**MATERIAL FOR THIS EXERCISE:**
"""
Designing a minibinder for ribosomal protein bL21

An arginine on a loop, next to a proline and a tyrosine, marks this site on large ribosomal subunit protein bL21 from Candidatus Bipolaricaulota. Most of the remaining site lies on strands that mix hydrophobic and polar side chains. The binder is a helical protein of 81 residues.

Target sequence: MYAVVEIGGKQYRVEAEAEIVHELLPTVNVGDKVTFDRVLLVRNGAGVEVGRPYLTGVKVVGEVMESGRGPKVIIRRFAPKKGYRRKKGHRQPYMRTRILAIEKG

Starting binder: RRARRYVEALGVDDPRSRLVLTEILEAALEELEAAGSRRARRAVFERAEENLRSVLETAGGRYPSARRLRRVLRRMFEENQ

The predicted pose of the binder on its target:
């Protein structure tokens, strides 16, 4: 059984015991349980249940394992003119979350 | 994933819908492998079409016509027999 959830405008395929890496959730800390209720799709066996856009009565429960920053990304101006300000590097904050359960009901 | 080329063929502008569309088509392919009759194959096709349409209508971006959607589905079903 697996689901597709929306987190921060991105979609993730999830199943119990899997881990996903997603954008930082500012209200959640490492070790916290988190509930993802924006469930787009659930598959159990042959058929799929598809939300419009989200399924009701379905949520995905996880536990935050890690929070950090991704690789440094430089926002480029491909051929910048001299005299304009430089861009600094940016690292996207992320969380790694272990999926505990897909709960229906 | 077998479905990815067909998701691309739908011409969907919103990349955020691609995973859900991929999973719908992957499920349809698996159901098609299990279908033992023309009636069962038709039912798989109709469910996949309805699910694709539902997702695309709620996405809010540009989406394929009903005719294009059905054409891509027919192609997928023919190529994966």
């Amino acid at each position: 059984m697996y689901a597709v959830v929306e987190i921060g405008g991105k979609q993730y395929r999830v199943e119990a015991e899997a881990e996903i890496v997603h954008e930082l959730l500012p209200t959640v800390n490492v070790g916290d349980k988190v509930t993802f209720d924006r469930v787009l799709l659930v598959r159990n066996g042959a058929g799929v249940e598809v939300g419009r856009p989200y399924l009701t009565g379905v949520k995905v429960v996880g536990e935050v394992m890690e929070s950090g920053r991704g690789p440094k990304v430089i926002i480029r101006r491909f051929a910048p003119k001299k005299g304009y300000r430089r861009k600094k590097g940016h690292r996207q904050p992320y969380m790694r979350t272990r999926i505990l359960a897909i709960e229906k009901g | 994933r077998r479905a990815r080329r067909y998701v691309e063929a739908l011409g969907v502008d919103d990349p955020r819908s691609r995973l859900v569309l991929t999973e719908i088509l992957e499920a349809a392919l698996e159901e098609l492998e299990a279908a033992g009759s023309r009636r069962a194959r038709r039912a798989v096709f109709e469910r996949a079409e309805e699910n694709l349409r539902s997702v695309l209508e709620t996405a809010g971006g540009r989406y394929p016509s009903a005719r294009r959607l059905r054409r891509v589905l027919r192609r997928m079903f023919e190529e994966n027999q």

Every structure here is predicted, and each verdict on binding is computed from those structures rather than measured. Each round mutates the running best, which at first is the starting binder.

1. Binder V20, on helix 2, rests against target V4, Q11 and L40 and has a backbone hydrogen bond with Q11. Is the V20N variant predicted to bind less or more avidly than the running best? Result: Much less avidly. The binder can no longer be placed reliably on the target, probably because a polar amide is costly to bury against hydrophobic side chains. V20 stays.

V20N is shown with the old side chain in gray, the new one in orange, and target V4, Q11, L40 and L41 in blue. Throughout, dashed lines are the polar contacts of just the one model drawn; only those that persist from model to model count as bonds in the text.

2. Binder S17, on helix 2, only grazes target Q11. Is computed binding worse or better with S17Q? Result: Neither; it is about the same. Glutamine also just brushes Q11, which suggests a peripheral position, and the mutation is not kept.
"""
**TASK REQUIREMENTS:** Your task is to copy each line of the listing that holds the word "ribosomal".

**SOLUTION BELOW:**
Designing a minibinder for ribosomal protein bL21
An arginine on a loop, next to a proline and a tyrosine, marks this site on large ribosomal subunit protein bL21 from Candidatus Bipolaricaulota. Most of the remaining site lies on strands that mix hydrophobic and polar side chains. The binder is a helical protein of 81 residues.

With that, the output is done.